Die frühere deutsche Nationalspielerin Inka Grings wird Trainerin der Schweizer Frauenfußball-Nationalmannschaft.

Die 44-Jährige tritt im Januar die Nachfolge des Dänen Nils Nielsen an, wie der Schweizer Fußballverband (SFV) mitteilte. Grings, die 96 Länderspiele für Deutschland bestritt und 2005 und 2009 Europameisterin wurde, wechselt von den Frauen des FC Zürich zum SFV und erhält einen unbefristeten Vertrag. 

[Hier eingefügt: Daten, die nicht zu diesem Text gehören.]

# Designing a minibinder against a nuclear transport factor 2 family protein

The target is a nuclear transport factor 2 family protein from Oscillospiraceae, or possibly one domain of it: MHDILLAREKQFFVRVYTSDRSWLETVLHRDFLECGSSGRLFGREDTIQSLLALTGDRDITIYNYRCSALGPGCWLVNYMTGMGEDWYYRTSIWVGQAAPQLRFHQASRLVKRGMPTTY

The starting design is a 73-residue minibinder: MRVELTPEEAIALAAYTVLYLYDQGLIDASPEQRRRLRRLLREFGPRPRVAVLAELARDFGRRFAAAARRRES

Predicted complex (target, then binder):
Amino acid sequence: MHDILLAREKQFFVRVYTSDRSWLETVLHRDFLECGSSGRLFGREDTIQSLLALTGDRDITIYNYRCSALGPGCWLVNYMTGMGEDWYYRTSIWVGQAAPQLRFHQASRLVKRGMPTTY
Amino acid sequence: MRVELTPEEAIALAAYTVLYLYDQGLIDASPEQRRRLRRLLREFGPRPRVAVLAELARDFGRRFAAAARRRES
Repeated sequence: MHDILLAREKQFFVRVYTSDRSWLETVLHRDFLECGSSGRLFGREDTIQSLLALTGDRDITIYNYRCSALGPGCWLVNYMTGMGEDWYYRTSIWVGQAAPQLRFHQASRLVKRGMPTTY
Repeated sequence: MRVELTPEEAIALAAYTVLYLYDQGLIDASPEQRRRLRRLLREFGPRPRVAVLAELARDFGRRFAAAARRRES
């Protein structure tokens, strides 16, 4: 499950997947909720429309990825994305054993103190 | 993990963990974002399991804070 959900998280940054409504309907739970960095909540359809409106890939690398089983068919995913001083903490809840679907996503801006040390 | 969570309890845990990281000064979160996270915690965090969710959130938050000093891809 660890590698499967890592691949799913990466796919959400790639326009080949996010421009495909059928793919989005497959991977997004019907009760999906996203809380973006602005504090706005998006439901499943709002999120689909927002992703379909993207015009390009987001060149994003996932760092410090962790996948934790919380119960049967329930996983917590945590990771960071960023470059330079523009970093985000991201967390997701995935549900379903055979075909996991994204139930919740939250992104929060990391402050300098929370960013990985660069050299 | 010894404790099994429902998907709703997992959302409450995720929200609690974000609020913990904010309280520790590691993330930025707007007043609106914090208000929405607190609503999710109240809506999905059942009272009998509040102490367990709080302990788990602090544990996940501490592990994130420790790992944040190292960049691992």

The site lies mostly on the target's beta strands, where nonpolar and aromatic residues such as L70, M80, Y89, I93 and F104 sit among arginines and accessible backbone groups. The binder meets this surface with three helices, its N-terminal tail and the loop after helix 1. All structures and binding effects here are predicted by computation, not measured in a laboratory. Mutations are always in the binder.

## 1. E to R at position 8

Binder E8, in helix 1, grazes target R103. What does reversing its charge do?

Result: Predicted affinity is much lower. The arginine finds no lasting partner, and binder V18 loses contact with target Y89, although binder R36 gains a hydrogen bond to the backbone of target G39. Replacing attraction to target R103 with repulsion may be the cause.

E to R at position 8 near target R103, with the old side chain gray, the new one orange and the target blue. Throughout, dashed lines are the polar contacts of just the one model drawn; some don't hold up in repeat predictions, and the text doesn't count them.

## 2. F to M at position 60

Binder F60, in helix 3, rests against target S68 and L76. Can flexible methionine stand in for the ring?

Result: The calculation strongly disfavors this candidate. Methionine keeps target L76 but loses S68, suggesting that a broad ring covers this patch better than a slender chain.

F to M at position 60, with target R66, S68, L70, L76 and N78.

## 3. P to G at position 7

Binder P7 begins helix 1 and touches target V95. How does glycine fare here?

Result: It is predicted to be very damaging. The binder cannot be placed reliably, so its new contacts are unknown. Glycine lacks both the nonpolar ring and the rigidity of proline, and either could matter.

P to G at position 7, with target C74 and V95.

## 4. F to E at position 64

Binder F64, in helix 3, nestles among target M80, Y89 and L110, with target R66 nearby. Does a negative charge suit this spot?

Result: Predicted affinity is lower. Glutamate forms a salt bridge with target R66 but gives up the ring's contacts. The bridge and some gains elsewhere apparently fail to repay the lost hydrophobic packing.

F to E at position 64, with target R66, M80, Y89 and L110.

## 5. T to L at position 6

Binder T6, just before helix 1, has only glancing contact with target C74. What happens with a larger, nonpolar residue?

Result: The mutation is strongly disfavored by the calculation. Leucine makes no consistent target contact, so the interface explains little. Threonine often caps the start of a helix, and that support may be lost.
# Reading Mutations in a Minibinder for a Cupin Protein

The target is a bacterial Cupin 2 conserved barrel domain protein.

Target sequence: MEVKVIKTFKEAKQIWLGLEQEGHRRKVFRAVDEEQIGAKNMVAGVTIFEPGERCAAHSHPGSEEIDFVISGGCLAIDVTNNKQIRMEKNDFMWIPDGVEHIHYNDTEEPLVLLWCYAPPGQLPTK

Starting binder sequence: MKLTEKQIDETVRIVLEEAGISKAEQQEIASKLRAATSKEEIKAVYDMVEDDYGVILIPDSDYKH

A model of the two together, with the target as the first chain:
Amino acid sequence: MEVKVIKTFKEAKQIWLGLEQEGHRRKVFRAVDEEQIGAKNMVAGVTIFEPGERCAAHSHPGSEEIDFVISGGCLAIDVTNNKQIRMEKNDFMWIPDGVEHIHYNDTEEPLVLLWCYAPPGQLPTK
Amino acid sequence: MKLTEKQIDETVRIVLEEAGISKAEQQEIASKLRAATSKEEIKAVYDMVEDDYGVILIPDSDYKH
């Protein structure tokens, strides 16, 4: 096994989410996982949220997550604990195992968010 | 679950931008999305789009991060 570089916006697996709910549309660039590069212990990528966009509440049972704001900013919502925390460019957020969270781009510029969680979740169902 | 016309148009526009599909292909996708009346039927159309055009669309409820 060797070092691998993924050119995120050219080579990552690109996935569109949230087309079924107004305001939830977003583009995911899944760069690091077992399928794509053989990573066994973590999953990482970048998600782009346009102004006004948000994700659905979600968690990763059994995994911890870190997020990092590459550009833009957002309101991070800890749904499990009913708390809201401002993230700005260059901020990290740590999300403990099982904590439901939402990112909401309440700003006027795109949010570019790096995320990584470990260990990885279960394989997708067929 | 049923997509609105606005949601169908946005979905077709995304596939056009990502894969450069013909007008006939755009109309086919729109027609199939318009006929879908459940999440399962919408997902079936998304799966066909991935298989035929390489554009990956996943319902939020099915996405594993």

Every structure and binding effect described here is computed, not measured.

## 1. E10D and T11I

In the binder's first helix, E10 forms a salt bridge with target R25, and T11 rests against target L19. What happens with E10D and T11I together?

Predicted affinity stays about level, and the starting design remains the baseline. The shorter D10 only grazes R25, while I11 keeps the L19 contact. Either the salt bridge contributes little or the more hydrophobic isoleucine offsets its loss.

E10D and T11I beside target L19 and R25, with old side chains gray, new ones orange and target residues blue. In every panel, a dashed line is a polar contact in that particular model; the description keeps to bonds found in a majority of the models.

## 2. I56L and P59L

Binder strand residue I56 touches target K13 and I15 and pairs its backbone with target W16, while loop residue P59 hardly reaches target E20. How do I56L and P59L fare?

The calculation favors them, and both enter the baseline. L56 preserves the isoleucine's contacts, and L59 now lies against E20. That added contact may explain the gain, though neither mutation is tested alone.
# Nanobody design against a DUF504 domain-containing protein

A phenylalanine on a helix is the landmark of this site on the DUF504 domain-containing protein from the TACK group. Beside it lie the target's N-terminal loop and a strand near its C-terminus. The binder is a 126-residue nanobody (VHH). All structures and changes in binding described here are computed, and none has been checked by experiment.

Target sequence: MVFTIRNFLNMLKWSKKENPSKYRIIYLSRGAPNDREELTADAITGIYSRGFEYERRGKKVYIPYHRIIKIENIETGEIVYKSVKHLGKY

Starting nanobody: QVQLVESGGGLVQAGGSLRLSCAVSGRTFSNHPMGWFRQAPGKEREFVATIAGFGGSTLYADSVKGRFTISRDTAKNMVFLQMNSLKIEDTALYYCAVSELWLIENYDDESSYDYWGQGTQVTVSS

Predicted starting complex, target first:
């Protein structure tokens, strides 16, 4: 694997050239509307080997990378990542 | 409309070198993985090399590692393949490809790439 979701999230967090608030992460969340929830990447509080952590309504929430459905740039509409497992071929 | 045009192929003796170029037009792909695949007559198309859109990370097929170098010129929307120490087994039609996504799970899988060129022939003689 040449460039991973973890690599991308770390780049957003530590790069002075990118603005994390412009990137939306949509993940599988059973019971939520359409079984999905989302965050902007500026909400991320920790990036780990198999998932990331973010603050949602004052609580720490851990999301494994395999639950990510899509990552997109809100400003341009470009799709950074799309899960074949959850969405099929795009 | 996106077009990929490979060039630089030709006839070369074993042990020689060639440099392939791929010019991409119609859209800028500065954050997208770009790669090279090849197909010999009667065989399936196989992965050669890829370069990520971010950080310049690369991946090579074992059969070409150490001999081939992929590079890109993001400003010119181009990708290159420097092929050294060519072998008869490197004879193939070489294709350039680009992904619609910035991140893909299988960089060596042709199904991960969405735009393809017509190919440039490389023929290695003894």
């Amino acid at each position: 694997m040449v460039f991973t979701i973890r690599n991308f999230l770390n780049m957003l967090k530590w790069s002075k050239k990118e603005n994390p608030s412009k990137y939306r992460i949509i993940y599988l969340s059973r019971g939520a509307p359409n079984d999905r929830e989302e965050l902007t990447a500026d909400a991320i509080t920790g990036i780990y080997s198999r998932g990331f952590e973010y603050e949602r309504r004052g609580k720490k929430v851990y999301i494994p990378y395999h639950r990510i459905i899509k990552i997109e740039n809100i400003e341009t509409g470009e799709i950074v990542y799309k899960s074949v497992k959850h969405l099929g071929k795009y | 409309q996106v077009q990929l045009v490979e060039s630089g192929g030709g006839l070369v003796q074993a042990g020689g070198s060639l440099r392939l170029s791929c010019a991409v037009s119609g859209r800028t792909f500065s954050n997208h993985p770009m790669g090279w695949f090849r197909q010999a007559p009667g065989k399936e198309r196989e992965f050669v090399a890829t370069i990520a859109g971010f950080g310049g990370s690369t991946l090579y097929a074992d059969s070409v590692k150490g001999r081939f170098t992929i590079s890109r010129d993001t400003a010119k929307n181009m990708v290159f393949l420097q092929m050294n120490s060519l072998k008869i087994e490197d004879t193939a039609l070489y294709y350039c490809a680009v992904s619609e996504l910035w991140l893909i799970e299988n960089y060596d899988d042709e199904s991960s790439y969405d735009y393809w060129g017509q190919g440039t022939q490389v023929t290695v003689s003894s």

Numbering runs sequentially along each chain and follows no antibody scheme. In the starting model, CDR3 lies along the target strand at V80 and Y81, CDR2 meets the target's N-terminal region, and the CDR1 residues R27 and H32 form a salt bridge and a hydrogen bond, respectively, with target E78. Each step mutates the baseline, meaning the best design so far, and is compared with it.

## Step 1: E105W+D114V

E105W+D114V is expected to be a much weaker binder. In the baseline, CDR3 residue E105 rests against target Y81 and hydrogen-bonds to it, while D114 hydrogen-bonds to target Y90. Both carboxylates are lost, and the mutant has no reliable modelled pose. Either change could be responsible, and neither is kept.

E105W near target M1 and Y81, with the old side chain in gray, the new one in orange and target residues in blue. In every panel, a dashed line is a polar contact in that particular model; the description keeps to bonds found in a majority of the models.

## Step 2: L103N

«Ich bin wahnsinnig stolz, mit den besten Spielerinnen des Landes zusammenarbeiten zu können und freue mich sehr auf die spannende und herausfordernde Aufgabe», sagte Grings. Sie ist die  frühere Lebensgefährtin der deutschen Bundestrainerin Martina Voss-Tecklenburg, die die Schweizerinnen von 2012 bis 2018 auch schon betreut hat.

«Die Zielsetzung ist klar: Wir wollen erfolgreich sein und nach einer kurzen, intensiven Vorbereitungszeit alles investieren, um an der WM die Gruppenphase zu überstehen. Das entspricht meiner Mentalität.» Die WM findet im Sommer 2023 in Australien und Neuseeland statt. Die Schweizerinnen treffen in der Gruppenphase auf die Philippinen, Norwegen und Neuseeland.